Since the age of around eight, it was quite apparent to my parents, school and me that art would probably play a big part in my life and everyone was proved to be right.

When I was nine, I was invited, with other children from the area, to attend the ‘painting enclosure’ at the Oxfordshire County Agricultural Show. There I was able, even in the glare of ‘the public’ who, I remember, asked many questions of us, to paint one of my favourite subjects.

That day I painted a white Fantail Pigeon, something I had painted many times before at the infants’ school in Upper Heyford.

St Mary’s, was a C of E school and was more of a family situation than a school one. We were encouraged to be good at what we were good at, in my case, anything ‘nature’ or painting and drawing, I was not very good at much else. I couldn’t read until I was probably eight or nine, which was actually very frustrating for me as I remember, because I wanted  to read about all of the animals, birds and fish etc., that I was enthralled by.

This state of affairs stayed with me pretty much all through my school career, until I went to Oxford C F E  to study for a career in hairdressing.

The course was basically a three year one but in the second year I sat and passed my ‘o’ level art which spurred me on to study the subject (at the expense of my hairdressing).

Along with a fellow student, I would attend, on a casual basis, the Ruskin Art School in the town, which opened my eyes to the wider world of art and painters from around the world.

Oxford, you may well know, is very rich in sources of inspiration, from libraries to museums, pubs and parks, colleges, universities, girls and so much more to ‘educate’ a young, malleable mind!

I was particularly enthralled by the folk art and customs of the native Amazonian Indians and Eastern European artists.

That was to be very advantageous, as I would later find in life, because I would go on to work for a while, in Siberia and Russia.

These adventures would be just the tip of the ice-burg, as far as traveling and working in far-flung places, from which I gained much valuable experience of cultures, other than the one in which I grew up.

As the years passed, my attempts at ‘academia’ were speckled to say-the-least and although I gained all of the qualifications I set out to achieve, none gave me the prize of M.A. which I felt, was what I really wanted.
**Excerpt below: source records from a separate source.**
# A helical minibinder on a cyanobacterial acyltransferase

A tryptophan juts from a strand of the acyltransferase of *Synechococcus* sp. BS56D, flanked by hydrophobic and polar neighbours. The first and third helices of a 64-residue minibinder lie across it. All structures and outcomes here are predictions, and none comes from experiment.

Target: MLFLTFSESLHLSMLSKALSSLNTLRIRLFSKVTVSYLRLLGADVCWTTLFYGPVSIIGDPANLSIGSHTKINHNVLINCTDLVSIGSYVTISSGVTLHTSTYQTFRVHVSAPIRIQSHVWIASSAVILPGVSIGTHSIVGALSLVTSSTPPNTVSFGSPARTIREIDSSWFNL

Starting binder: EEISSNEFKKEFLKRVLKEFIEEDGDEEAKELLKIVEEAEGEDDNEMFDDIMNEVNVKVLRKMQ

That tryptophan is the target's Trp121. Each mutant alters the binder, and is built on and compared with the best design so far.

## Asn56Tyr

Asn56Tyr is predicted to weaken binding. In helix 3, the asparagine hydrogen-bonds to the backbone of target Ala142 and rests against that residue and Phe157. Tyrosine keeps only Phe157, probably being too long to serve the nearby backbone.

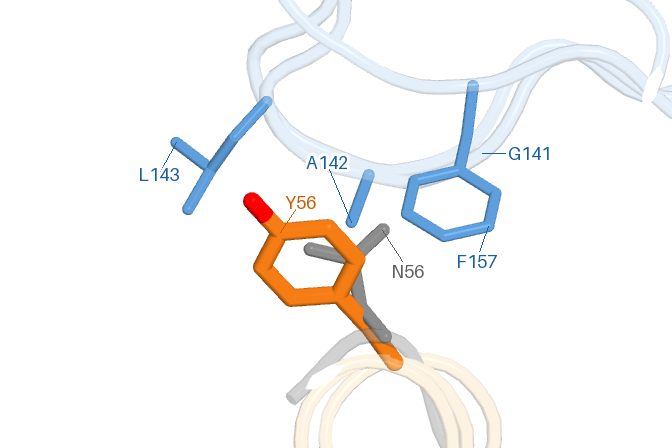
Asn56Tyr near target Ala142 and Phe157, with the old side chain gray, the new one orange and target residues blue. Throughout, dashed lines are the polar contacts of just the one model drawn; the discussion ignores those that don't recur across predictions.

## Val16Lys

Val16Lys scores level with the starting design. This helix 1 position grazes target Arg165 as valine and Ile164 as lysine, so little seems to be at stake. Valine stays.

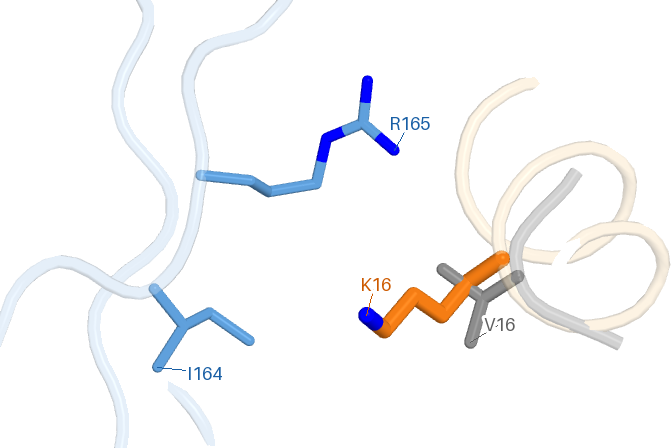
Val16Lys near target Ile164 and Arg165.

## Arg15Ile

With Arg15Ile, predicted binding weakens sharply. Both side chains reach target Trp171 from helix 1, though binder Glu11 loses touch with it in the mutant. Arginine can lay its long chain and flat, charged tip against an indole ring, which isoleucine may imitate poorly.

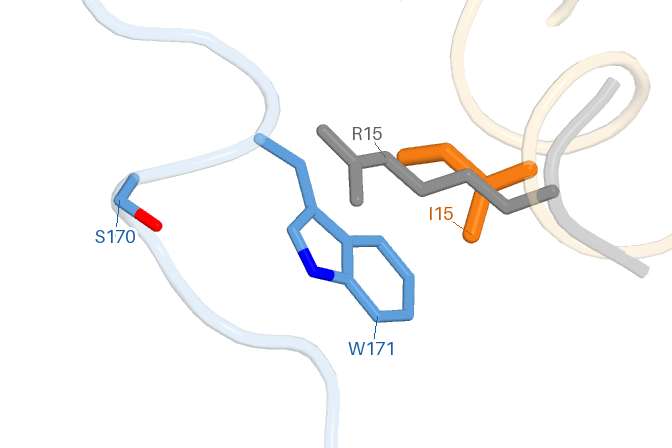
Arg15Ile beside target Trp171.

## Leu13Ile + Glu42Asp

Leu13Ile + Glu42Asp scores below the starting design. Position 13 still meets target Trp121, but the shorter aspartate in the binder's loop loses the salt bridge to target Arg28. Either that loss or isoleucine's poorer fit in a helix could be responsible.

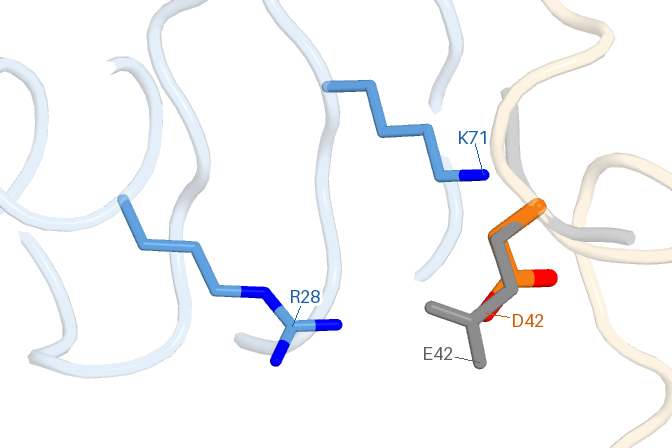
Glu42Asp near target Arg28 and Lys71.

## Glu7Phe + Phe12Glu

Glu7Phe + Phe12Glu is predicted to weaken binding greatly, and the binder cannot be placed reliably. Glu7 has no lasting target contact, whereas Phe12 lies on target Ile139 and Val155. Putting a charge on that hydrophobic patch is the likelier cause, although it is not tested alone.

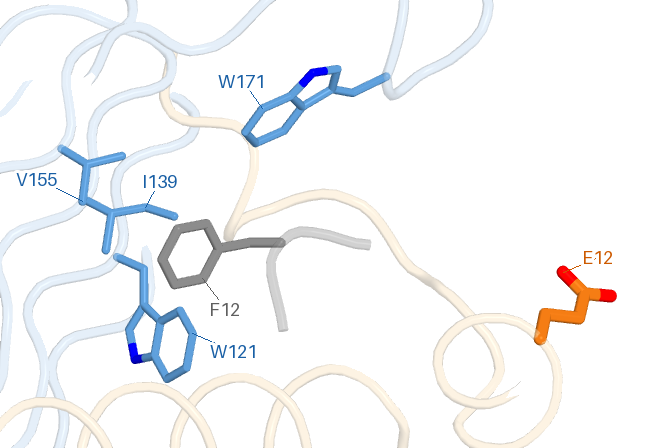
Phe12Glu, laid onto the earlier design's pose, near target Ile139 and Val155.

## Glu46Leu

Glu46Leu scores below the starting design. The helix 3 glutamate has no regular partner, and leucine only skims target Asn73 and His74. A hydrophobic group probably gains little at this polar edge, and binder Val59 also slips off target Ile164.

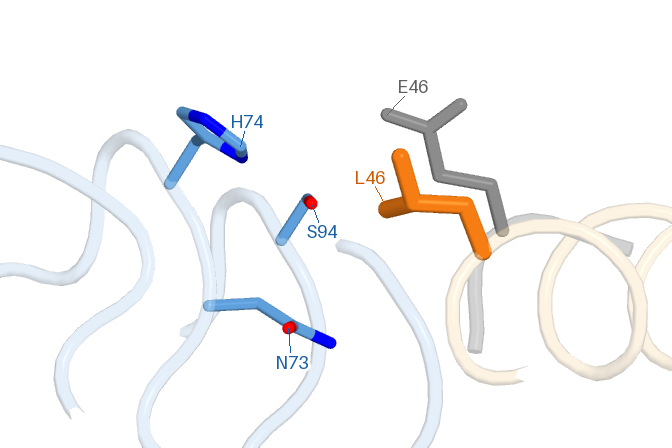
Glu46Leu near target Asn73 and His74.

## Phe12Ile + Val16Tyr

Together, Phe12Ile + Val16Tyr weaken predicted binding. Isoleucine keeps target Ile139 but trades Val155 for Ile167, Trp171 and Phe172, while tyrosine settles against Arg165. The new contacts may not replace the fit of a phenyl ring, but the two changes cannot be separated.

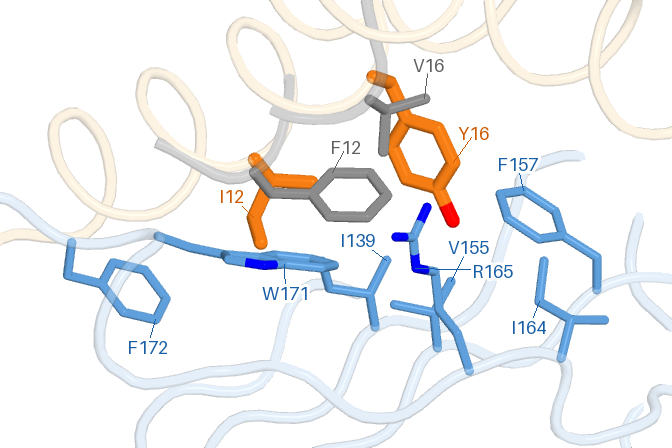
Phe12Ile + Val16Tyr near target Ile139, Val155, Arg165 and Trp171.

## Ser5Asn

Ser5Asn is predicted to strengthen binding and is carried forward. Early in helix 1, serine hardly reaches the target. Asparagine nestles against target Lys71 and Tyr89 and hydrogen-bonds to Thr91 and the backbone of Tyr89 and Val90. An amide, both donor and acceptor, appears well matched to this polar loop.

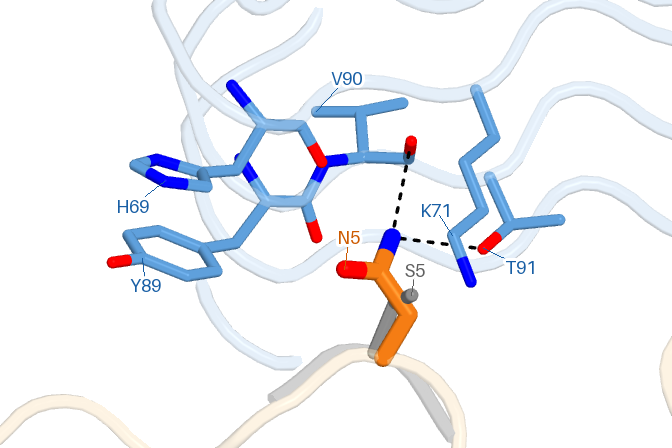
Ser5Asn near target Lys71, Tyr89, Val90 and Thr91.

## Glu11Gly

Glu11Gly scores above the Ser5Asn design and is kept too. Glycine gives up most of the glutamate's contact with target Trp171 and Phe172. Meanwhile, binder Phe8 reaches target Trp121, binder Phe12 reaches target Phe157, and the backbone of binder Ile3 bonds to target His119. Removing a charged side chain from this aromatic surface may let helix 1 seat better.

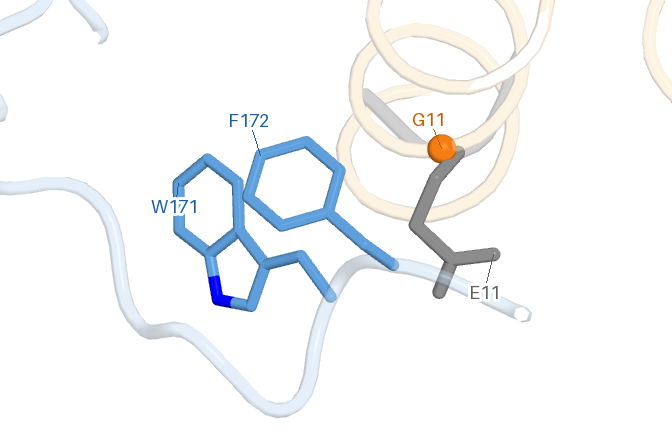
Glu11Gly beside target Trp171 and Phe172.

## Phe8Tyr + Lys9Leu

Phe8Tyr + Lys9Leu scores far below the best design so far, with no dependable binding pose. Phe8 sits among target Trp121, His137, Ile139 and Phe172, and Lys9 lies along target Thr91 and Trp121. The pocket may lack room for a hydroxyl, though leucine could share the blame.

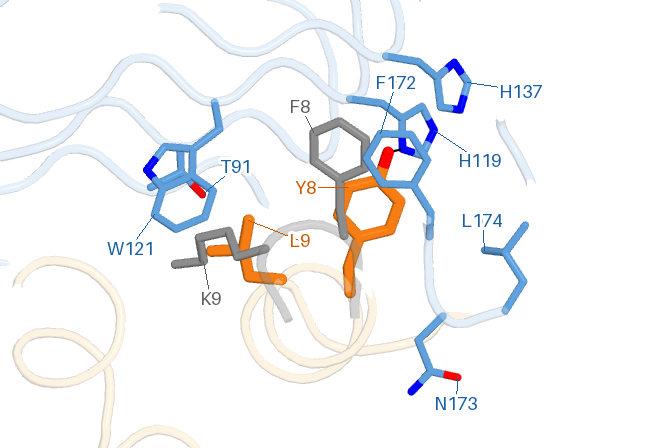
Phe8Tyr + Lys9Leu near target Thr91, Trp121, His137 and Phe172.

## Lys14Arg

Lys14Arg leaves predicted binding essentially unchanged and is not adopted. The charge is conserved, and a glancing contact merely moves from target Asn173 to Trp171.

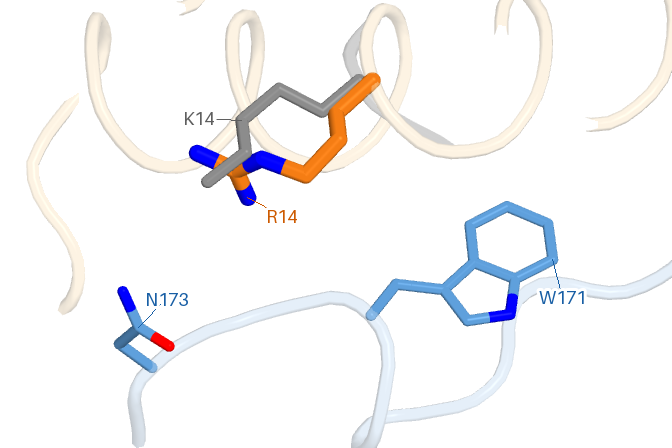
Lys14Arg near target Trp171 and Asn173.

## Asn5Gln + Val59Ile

In 1969 I married my sweetheart and settled down to become the typical sub-urban husband, going out to work in whatever job was available at the time and in those days there were indeed plenty of jobs to choose from. Well paid, at the time, which, as my family grew, seemed the only criteria!!

All the while, at the back of one’s mind, was the need to express ones-self artistically, whether in fashion, visual arts, or just to appear ‘arty’ to ones friends.
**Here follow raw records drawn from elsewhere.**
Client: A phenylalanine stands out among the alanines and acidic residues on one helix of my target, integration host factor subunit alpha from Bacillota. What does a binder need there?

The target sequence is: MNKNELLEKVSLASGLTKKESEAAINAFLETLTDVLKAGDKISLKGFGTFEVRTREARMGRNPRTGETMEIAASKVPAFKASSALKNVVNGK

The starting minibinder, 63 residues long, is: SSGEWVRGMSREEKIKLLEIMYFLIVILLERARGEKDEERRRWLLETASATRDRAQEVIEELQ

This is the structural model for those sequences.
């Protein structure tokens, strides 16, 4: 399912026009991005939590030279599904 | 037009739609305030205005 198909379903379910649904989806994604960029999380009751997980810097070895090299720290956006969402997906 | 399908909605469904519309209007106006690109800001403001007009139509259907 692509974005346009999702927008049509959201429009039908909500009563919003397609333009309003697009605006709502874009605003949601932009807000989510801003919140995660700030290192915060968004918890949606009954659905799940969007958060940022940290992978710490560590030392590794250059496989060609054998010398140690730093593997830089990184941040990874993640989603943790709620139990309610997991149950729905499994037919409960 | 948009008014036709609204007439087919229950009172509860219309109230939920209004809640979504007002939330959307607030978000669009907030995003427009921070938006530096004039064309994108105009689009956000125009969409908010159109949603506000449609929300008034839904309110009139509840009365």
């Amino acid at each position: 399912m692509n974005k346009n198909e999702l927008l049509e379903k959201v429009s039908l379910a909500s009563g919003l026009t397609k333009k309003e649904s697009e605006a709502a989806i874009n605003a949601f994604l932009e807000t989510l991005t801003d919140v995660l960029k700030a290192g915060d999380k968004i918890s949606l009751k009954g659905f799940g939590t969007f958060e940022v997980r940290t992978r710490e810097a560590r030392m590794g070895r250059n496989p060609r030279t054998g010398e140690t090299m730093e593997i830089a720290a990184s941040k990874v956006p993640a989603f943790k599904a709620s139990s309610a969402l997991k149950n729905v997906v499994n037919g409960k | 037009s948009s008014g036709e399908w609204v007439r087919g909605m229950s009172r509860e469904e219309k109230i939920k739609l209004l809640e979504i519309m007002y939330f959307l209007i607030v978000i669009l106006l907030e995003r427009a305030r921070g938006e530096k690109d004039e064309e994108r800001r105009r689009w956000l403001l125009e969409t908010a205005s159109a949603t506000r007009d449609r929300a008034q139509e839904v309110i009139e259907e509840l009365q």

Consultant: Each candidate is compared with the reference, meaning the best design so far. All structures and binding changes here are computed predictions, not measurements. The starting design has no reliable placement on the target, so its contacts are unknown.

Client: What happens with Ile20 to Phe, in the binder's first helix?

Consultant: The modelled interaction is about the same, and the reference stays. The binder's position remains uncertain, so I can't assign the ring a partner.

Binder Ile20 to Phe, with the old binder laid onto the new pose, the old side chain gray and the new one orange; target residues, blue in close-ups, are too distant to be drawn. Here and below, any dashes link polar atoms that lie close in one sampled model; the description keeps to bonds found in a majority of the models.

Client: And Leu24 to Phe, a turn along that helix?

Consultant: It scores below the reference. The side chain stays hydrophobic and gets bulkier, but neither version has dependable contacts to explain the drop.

A little facile, granted, but I was young!

The list of artistic achievement is quite a long one. Not a  prestigious one but I have exhibited and taught, worked and played art, for a very long time.
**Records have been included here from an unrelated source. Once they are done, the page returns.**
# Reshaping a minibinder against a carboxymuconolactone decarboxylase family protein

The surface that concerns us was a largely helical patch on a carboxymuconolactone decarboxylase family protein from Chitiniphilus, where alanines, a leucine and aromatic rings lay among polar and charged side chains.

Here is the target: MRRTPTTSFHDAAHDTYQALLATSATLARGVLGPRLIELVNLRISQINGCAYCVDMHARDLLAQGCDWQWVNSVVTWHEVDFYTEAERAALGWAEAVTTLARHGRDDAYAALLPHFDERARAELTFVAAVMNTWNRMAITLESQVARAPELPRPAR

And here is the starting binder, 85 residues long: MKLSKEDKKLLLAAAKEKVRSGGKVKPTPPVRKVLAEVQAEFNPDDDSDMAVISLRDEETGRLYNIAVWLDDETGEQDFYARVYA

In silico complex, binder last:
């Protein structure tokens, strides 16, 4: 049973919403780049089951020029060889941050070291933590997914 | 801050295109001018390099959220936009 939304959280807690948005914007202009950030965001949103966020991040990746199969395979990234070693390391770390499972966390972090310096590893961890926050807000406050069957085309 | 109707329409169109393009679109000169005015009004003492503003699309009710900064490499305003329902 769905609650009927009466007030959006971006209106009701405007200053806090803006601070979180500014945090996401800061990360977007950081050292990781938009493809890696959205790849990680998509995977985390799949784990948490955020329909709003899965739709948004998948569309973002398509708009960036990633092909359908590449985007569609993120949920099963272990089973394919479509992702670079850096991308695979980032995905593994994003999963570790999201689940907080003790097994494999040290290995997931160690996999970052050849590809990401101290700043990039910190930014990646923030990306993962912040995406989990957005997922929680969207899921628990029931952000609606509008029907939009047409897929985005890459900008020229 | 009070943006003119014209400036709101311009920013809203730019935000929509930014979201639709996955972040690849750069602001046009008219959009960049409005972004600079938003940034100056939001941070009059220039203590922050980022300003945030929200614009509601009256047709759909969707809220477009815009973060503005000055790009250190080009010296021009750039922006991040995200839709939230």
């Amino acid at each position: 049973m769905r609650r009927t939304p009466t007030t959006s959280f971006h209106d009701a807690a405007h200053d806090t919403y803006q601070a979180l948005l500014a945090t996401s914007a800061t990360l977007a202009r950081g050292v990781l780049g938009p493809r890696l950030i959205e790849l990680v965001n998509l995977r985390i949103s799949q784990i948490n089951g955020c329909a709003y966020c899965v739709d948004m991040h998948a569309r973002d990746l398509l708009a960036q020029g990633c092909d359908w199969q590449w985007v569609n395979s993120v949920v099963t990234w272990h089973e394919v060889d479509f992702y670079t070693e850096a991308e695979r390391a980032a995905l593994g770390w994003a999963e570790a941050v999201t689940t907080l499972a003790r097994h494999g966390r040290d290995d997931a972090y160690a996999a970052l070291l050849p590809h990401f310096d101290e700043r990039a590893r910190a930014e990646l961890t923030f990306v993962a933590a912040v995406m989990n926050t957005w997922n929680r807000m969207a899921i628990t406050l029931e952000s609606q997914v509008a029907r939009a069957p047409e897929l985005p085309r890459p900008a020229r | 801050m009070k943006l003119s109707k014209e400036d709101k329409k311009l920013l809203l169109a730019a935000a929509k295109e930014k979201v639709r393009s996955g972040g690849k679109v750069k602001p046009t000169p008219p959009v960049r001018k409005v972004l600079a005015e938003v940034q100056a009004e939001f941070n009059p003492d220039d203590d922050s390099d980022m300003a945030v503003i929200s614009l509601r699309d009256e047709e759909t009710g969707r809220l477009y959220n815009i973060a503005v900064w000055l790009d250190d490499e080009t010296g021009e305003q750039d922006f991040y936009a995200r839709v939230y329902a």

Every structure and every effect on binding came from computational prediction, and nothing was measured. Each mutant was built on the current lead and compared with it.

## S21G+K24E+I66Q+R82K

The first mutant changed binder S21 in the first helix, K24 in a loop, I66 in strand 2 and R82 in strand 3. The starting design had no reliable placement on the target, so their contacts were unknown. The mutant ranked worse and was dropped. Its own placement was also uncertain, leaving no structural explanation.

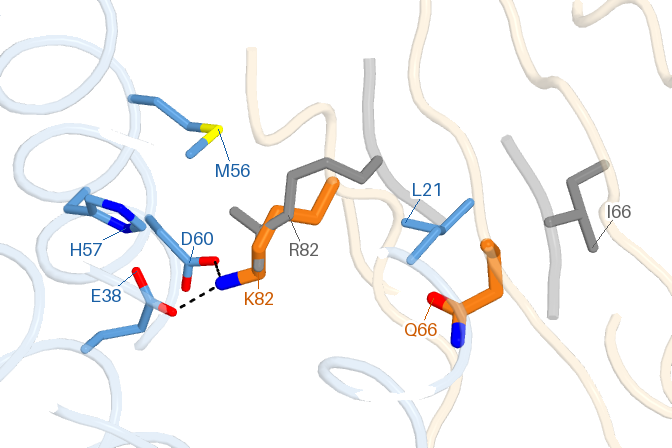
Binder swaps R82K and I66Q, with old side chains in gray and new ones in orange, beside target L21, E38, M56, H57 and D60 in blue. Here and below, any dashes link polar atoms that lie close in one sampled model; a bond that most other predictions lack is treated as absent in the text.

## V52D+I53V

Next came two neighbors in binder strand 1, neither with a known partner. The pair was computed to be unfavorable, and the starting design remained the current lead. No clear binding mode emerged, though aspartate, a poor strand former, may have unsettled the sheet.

My portfolio has dwindled and has been very much depleted over the years, as pieces have been given away, sold or lost in house-moves. Notwithstanding all of that, I now have an on-line shop on Etsy, and have shown some of my pieces locally over the years, in exhibitions, seminars, schools, shops and the like, which when all is said and done, is why I picked up a pencil in the far off days of childhood, to show off a bit really. Sounds very self-indulgent but as an artist, whether musical or visual, that is what we are about, showing off, what we feel we do best.